An Esquire Magazine article I read recently had me livid. They claimed that certain audiobooks were better than the actual books themselves.
Before anyone points it out, yes I did spot the disclaimer at the top so yes, I understand that this is an affiliated post and they’re basically just trying to earn money using a controversial headline to get people to buy audiobooks so that they’ll get the commission for the sale. I’m not completely uninitiated on how this sort of advertising works.
However, what got me was how easily the magazine could claim that certain books were better as audiobooks whilst missing the fact that audiobooks are completely different things. Unlike ebooks, which are simply books stored on electronic devices and which still require actual reading, using your eyes, audiobooks use a different sense, hearing.
As such, audiobooks are a completely different experience from reading an actual book. While they are enjoyable in most cases, there’s something to be said for reading an actual book. And whilst there are some books that some people might prefer to hear in audiobook form rather than reading themselves, they won’t get the same enjoyment out of them because audiobooks are completely different to real books.

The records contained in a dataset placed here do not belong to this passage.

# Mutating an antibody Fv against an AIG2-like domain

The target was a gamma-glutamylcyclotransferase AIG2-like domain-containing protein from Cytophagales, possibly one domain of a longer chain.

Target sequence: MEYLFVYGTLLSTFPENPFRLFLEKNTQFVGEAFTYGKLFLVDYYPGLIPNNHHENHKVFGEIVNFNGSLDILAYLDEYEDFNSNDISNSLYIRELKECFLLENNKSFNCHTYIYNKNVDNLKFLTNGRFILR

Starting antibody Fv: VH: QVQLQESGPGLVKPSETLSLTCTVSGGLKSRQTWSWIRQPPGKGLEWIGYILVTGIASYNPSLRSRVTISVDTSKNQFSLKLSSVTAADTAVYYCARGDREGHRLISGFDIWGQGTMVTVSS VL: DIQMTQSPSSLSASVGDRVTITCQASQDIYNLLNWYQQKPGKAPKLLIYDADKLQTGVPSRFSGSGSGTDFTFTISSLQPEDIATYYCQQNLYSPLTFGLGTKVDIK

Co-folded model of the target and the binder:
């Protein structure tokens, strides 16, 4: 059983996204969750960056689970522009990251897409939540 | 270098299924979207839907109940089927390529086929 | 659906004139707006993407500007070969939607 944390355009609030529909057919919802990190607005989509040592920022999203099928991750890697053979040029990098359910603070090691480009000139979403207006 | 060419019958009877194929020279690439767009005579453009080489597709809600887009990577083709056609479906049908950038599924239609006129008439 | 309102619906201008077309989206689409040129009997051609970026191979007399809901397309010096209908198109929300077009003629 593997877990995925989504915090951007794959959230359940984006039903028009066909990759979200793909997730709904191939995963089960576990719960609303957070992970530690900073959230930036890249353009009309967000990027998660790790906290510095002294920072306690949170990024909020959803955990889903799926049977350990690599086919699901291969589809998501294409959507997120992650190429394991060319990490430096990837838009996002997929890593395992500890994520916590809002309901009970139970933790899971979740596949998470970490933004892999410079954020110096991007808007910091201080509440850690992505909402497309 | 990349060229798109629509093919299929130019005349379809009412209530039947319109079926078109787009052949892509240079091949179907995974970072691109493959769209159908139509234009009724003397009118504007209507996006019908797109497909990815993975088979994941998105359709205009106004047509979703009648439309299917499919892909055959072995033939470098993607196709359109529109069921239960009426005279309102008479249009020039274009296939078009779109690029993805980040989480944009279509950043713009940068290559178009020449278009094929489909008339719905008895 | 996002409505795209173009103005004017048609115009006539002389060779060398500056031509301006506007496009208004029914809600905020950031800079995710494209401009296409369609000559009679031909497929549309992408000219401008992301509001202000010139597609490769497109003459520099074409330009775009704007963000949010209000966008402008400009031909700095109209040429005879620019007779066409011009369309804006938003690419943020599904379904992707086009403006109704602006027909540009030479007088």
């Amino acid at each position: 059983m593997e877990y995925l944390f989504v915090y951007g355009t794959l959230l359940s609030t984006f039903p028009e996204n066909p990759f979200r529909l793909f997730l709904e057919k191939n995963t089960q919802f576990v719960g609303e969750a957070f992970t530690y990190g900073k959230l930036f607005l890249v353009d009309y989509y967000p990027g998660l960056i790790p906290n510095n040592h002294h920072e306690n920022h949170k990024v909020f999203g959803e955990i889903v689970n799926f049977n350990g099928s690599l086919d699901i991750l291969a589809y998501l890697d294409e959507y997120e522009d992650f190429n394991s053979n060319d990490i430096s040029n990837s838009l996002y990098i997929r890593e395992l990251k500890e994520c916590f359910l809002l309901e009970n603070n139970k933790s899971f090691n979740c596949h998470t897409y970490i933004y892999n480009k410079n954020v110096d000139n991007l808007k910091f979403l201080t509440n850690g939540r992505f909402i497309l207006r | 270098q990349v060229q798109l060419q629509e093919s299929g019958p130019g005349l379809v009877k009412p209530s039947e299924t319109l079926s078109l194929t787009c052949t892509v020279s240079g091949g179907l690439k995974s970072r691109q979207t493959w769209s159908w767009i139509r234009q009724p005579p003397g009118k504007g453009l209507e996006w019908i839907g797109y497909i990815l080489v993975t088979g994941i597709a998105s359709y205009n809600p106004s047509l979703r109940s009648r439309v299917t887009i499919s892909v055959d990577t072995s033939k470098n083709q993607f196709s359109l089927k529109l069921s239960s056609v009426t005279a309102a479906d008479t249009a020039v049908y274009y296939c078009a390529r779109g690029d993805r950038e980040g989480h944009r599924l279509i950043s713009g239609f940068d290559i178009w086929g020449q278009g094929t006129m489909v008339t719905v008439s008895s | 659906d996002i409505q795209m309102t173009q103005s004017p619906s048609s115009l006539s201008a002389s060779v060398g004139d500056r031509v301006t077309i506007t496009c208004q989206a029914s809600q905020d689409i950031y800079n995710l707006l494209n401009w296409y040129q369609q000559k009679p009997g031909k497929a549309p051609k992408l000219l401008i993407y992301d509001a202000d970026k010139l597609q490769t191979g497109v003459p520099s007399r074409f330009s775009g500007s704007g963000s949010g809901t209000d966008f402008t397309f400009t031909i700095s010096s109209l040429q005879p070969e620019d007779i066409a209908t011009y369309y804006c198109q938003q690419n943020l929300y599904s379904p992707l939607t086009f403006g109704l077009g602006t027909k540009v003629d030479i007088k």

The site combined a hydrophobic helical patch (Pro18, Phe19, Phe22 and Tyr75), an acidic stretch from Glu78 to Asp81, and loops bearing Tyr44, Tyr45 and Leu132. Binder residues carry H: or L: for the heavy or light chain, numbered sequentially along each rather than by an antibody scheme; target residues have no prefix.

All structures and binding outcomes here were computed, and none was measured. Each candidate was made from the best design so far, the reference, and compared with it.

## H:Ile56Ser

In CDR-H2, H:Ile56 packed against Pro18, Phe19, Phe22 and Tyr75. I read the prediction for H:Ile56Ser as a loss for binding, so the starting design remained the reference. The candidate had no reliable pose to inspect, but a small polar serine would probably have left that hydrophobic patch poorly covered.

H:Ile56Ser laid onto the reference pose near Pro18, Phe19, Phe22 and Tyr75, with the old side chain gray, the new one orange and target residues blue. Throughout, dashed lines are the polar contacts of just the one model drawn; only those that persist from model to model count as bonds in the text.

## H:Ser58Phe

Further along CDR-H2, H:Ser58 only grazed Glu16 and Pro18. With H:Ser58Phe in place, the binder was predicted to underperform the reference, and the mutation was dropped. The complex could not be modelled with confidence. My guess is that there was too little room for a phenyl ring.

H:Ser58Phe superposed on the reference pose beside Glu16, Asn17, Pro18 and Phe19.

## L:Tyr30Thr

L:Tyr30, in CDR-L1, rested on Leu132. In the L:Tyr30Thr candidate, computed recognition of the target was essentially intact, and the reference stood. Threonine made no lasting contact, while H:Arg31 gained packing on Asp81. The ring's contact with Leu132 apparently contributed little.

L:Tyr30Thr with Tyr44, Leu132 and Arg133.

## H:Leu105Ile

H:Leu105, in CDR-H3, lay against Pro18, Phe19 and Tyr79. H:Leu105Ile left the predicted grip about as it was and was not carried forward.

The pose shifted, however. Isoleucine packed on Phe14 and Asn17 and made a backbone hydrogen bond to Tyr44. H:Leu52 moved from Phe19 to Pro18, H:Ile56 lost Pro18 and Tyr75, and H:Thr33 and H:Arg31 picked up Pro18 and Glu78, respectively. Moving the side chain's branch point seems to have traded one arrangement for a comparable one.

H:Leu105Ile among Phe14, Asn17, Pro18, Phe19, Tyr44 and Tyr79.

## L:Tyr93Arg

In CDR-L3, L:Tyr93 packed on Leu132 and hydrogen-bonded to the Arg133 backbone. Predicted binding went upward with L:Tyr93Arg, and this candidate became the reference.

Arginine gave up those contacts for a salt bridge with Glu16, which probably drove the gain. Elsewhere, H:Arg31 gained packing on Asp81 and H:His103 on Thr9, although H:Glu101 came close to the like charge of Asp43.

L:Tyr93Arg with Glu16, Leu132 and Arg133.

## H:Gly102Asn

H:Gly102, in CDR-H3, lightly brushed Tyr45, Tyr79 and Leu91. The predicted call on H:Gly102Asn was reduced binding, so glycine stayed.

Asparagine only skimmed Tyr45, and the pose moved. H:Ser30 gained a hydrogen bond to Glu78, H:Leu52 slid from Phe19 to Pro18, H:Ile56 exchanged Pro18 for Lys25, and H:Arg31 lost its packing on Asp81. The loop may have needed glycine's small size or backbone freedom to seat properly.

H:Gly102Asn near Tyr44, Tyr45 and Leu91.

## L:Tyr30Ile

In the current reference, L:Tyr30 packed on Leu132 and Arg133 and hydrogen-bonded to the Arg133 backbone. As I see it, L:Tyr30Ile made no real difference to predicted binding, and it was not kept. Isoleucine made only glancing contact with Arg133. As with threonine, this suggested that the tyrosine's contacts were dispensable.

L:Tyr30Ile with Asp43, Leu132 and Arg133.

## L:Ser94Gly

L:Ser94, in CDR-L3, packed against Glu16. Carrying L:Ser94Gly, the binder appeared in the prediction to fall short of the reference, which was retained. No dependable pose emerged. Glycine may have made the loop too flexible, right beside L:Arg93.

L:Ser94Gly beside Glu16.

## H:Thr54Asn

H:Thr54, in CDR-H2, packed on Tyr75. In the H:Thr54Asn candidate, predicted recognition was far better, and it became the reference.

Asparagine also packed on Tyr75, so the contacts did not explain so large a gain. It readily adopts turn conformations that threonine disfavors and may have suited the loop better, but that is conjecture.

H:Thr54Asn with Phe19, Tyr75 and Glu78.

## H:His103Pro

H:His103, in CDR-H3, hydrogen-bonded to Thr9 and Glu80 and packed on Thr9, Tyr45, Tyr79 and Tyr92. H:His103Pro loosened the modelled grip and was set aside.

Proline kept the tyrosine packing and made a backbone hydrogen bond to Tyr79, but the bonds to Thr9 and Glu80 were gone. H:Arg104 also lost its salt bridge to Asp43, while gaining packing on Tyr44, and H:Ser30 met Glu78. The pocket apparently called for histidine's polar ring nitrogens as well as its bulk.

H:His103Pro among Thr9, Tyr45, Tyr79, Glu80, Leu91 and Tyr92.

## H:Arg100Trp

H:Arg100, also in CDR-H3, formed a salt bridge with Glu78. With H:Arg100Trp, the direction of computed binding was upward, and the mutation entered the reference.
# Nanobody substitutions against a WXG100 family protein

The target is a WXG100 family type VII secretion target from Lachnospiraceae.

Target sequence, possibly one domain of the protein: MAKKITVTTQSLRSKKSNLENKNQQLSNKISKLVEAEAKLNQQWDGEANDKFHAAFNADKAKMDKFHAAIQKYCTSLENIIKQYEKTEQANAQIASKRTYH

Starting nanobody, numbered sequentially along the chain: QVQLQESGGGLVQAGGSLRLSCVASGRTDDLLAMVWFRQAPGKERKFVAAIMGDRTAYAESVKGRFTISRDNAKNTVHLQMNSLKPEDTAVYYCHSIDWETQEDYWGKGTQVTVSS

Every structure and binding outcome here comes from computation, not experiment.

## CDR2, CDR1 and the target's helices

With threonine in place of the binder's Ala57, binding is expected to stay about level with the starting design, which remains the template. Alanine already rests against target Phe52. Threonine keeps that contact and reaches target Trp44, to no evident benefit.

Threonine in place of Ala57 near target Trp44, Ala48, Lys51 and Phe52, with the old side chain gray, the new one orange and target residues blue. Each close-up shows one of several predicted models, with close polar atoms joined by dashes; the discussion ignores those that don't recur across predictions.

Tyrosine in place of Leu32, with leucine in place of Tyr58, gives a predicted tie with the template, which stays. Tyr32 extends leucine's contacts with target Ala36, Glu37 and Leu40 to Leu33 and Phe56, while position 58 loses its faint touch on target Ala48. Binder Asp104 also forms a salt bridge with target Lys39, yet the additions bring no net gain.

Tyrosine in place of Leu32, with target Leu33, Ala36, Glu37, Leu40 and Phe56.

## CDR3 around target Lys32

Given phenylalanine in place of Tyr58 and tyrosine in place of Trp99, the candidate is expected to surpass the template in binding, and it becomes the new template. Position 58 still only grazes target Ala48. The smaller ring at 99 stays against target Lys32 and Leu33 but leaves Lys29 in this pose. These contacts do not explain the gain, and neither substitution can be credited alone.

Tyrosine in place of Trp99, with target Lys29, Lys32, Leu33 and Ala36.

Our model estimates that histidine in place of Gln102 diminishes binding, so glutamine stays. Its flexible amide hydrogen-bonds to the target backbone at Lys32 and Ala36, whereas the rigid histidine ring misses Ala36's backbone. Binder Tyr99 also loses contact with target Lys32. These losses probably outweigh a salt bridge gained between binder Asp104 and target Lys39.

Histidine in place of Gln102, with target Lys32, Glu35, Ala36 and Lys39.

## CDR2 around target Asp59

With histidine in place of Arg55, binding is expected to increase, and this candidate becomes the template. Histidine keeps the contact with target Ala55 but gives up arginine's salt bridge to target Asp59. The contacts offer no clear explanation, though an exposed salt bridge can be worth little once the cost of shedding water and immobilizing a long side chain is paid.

Also, in reading books our imaginations are able to craft the voices, settings and general characterisations for us, whereas audiobooks use sounds and different voices or accents to lend atmosphere to the listening experience. As a result, less imagination is required, but people get less from the experience of listening to an audiobook, and often have a completely different view of the text than they would’ve done if they read it.
In conclusion, it’s my belief that saying a certain book is better as an audiobook is like saying that you shouldn’t read a specific novel and instead just watch the TV show. You can like one, you can like the other, but you can’t seriously tell me that they’re the same thing.
2 thoughts on “Audiobooks Aren’t Better Than Normal Books: They’re A Different Thing”
You’re right, they are two completely separate things. I think it’s a question of the voice being a good match for the book, then you can get something really special that complements the written version not replaces it. I particularly like Derek Jacobi reading M R James and Rufus Sewell reading Ian Fleming.